Jun. 3 at 9:15 AM
$ZBIO https://investors.zenasbio.com/news-releases/news-release-details/zenas-biopharma-announces-data-registrational-phase-3-indigo
Key Phase 3 Obexelimab Updates & Uplizna Comparison
Efficacy & Remission Metrics
--Complete Remission Quantified: At Week 52, 37.1% of obexelimab patients achieved complete remission (IgG4-RD Responder Index of 0 and no active disease) vs. 19.6% for placebo (p=0.0049).
--Flare Burden Reduction: Obexelimab cut the annualized adjudicated flare rate by 52% (p=0.0008), recording only 36 flares in the treatment group vs. 72 in the placebo arm.

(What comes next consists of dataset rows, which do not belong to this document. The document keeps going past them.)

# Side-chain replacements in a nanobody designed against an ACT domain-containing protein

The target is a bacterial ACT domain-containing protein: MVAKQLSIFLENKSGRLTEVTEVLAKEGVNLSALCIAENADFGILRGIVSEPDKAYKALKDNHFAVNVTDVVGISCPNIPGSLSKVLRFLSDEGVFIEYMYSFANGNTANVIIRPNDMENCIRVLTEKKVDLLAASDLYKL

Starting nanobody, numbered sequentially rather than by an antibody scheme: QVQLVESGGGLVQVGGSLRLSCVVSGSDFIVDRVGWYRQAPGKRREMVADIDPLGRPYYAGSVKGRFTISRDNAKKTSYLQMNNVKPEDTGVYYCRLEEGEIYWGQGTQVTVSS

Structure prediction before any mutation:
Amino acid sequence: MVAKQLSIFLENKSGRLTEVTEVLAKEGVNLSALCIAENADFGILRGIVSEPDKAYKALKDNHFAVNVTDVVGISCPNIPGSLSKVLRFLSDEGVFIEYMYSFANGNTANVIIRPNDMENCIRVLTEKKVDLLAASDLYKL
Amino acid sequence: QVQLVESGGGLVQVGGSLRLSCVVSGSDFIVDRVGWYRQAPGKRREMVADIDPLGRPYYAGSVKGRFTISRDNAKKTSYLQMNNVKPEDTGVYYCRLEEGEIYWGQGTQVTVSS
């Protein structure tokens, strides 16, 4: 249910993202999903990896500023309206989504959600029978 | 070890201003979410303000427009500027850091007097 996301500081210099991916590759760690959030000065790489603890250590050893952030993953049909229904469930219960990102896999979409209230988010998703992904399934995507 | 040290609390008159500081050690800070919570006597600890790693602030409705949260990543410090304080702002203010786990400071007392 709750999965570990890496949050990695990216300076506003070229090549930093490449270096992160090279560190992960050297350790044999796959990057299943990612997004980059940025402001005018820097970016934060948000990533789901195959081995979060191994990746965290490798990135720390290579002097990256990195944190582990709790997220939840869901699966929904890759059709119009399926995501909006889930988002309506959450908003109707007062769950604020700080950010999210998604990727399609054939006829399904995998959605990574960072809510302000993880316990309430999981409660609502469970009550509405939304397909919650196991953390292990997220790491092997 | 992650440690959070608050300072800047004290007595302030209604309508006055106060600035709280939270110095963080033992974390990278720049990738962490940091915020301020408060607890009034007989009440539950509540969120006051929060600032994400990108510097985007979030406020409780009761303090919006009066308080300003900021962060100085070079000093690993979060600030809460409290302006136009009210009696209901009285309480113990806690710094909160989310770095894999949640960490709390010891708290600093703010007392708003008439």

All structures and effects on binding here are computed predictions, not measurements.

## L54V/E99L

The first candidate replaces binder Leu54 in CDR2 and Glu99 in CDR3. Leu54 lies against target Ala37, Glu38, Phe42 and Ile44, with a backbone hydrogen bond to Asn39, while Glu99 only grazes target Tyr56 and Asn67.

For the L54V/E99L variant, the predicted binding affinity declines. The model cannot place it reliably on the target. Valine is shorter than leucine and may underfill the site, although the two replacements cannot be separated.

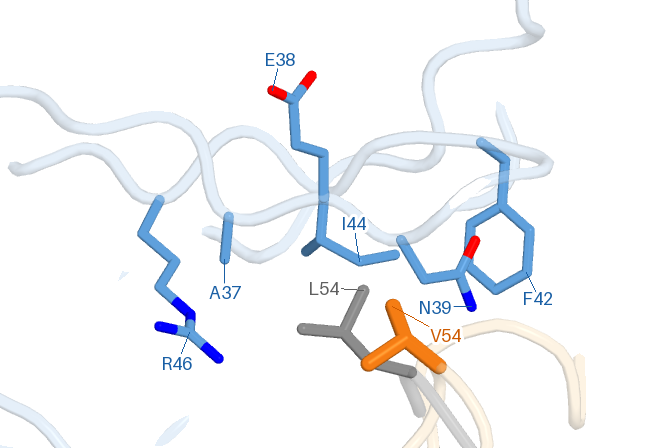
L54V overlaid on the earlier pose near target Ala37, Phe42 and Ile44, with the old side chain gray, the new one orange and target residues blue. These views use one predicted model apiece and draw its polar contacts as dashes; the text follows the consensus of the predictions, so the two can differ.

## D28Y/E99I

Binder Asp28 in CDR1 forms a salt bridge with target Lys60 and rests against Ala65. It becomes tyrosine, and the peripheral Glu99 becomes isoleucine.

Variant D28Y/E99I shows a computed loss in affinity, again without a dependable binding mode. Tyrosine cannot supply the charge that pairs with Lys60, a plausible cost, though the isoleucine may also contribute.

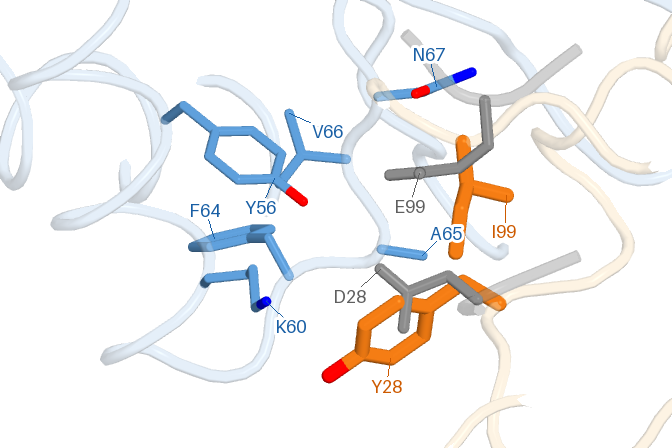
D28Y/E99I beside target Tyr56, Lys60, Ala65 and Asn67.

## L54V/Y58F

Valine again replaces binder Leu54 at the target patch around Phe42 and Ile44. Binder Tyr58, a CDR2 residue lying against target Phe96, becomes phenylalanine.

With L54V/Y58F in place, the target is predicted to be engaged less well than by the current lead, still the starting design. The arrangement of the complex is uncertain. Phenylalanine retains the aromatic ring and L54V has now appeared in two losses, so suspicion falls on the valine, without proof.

--Comparison to Uplizna: While cross-trial comparisons have limitations, both assets demonstrate powerful flare reduction. Obexelimab's 56% overall flare risk reduction (HR= 0.44) establishes it as a highly potent front-line competitor capable of matching the clinical efficacy bar set by Amgen.

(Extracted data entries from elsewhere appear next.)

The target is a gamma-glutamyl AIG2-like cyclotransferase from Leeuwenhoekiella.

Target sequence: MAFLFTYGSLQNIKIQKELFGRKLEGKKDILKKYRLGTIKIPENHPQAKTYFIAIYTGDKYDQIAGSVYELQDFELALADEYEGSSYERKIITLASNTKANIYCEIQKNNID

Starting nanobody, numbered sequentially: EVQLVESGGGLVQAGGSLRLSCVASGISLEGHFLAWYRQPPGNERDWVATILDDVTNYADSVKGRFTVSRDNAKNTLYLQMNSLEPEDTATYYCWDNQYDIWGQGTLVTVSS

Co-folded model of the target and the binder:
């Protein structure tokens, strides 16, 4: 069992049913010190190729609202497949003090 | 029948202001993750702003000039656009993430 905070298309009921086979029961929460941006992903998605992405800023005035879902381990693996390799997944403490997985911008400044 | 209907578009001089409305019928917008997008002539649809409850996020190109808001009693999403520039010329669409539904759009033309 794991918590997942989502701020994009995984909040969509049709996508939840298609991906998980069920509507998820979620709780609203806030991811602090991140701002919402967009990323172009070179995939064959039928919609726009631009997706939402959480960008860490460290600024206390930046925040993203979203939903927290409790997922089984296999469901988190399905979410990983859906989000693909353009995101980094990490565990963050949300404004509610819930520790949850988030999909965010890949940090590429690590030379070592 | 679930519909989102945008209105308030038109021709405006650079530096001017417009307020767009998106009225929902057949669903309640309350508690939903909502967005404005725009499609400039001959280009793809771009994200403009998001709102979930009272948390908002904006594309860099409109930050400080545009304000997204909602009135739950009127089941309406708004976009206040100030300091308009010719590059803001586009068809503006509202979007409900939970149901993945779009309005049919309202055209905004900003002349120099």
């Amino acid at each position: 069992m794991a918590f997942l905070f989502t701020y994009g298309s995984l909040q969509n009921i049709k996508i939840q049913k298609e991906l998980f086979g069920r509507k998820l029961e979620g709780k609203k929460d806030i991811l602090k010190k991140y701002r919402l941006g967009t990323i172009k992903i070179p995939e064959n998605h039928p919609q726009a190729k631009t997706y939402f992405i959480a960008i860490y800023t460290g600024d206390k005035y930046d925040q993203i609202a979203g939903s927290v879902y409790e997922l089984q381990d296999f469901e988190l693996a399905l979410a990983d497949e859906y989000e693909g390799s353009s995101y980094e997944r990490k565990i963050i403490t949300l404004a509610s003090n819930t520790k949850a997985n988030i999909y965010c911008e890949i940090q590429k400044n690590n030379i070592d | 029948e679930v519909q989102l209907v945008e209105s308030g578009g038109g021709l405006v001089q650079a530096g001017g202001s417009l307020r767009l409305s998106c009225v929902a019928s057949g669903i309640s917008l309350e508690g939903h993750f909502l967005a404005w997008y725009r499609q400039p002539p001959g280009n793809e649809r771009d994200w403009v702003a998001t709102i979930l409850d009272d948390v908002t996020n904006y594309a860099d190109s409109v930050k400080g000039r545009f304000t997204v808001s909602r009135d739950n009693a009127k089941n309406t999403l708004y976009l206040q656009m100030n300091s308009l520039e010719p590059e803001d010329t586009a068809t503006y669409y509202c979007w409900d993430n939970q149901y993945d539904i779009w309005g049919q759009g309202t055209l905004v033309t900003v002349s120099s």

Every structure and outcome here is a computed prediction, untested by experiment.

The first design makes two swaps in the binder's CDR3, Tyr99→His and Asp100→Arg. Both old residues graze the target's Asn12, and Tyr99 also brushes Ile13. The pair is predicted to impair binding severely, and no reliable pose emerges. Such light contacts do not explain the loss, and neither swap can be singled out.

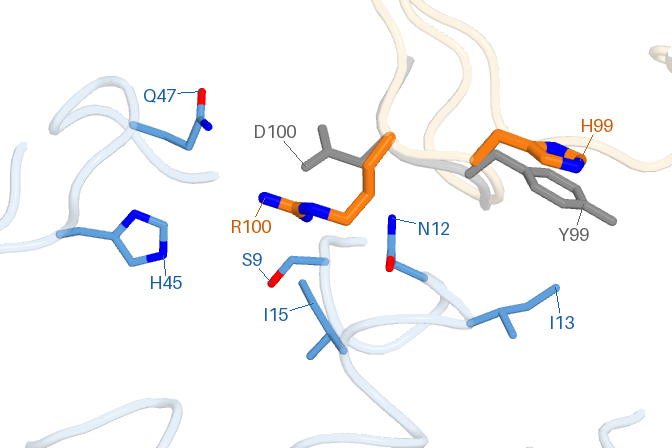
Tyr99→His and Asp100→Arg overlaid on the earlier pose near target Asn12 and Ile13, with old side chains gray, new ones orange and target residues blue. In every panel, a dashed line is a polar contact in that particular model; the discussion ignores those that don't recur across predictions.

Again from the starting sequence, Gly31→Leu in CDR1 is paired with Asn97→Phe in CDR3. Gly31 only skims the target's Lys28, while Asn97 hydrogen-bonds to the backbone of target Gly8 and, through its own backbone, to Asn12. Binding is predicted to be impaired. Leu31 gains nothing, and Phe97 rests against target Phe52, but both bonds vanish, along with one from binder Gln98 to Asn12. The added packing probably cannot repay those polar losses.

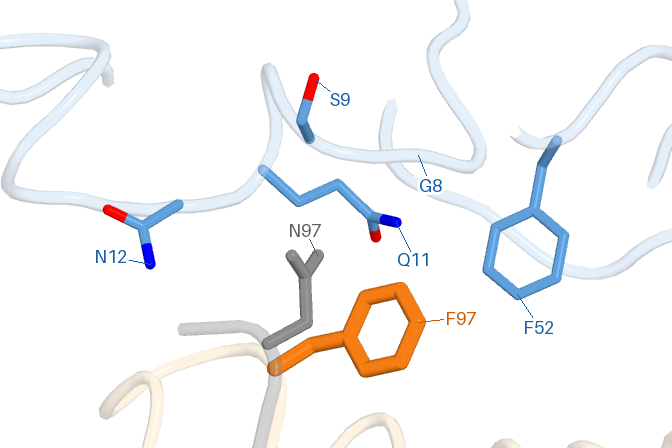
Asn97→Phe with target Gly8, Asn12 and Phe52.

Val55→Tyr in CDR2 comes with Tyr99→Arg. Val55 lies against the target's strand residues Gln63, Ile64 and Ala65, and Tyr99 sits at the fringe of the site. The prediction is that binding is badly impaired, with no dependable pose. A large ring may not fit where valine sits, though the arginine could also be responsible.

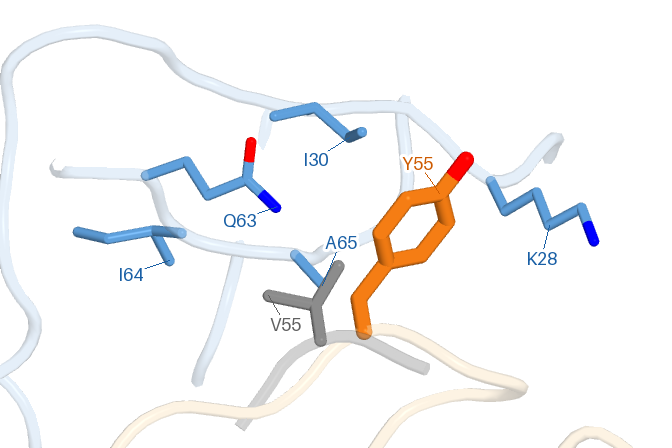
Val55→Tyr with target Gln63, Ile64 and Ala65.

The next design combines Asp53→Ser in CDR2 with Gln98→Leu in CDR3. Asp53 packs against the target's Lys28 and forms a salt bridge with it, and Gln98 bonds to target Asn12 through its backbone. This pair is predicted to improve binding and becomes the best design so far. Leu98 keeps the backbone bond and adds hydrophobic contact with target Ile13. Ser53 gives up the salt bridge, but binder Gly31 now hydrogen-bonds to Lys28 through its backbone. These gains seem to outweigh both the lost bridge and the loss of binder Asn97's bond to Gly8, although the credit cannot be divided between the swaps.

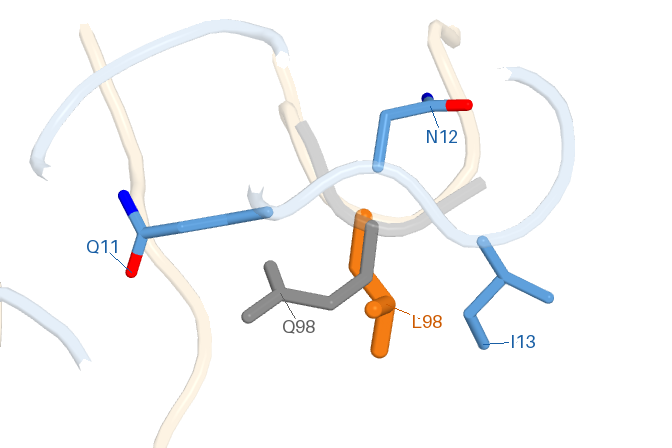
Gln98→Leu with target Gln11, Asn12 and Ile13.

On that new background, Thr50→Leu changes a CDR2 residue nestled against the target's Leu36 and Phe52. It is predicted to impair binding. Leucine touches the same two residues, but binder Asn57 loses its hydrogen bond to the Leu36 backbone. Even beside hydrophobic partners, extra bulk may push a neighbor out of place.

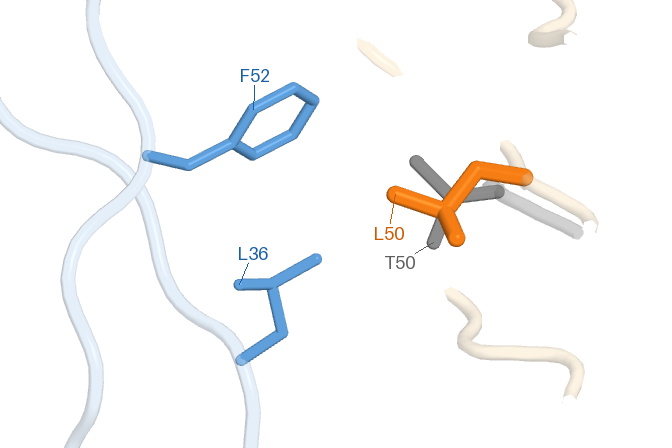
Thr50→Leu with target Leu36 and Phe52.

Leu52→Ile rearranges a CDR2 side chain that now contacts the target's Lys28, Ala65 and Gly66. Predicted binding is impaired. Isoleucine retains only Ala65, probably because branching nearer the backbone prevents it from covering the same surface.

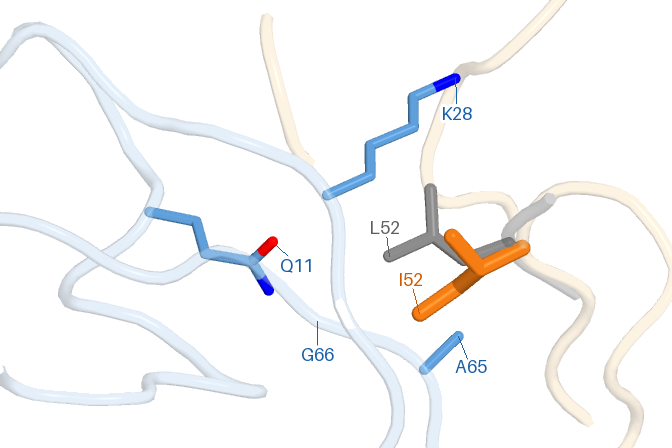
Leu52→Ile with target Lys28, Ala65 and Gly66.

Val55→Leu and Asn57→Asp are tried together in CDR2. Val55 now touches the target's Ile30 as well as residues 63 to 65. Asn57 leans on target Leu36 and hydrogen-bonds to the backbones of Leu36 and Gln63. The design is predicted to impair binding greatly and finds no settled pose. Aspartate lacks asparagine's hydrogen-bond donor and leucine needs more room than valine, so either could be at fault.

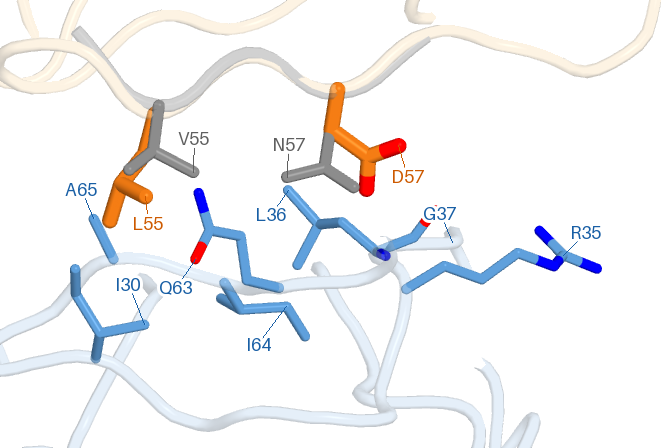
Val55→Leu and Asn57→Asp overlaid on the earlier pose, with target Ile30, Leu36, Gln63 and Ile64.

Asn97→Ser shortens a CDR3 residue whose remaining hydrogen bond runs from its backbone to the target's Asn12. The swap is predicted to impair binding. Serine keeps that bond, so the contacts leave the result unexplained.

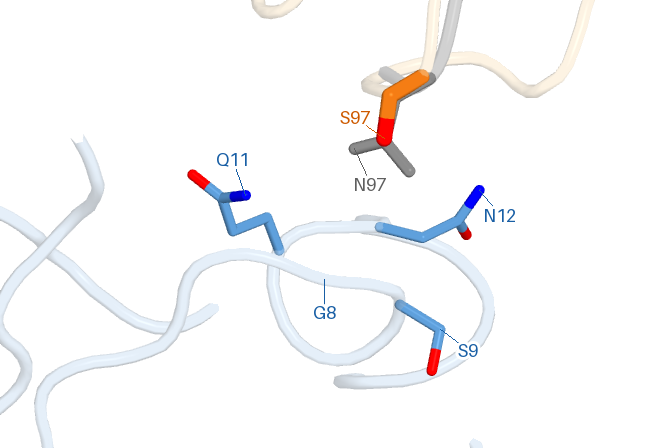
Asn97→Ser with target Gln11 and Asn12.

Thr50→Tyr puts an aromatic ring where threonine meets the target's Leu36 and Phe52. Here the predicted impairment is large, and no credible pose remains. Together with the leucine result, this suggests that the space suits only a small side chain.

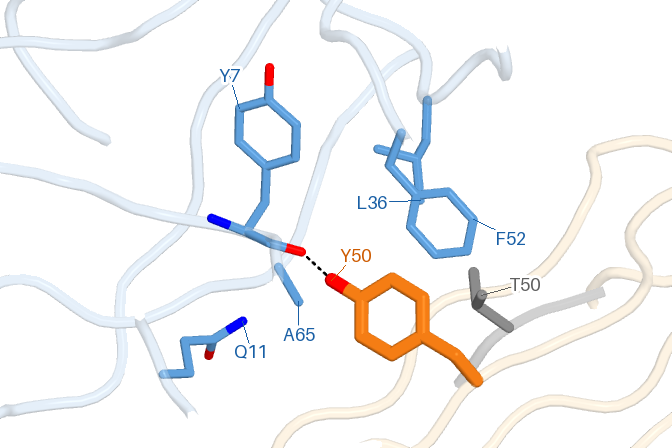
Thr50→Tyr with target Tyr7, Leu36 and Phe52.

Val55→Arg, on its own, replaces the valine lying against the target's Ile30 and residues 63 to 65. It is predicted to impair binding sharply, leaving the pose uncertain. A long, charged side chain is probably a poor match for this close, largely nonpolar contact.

Steroid-Sparing & Toxicity Benefits
--65% Reduction in Steroid Use: Obexelimab-treated patients required a mean cumulative glucocorticoid rescue dose of only 329.5 mg over 52 weeks, compared to 929.8 mg for the placebo group (p=0.0042).
--Mitigation of Steroid Toxicity: Worsening of steroid-induced toxicities (measured by the Glucocorticoid Toxicity Index) was significantly lower with obexelimab, with only 28.9% of patients hitting severe toxicity thresholds vs. 49.4% on placebo (p=0.0090).
--Comparison to Uplizna: This quantified, hard-data reduction in steroid toxicity provides Zenas with a major marketing angle. Furthermore, unlike intravenously infused Uplizna, subcutaneous obexelimab does not require routine steroid premedication (prophylaxis) prior to dosing, further lowering a patient's chronic steroid exposure.
Safety & Mechanism Differentiators
--Favorable Infection Profile: The incidence of infections was actually lower in the obexelimab group (53.6%) than in the placebo group (62.9%). Grade 3 adverse events were also lower on active drug (11.3% vs. 23.7%).
--B-Cell Kinetics Confirmed: Pharmacodynamic data proved the "non-depleting" mechanism; after a minor initial dip, mean B-cell levels stabilized and consistently remained above the Lower Limit of Normal (LLN).
--Comparison to Uplizna: This is obexelimab’s primary competitive moat. As a traditional B-cell depleter, Uplizna profoundly wipes out the B-cell population, carrying long-term risks of hypogammaglobulinemia and elevated chronic infection rates over time. Obexelimab's data proves it downregulates pathogenic B cells without destroying them, maintaining an intact baseline immune system and delivering a cleaner long-term safety profile.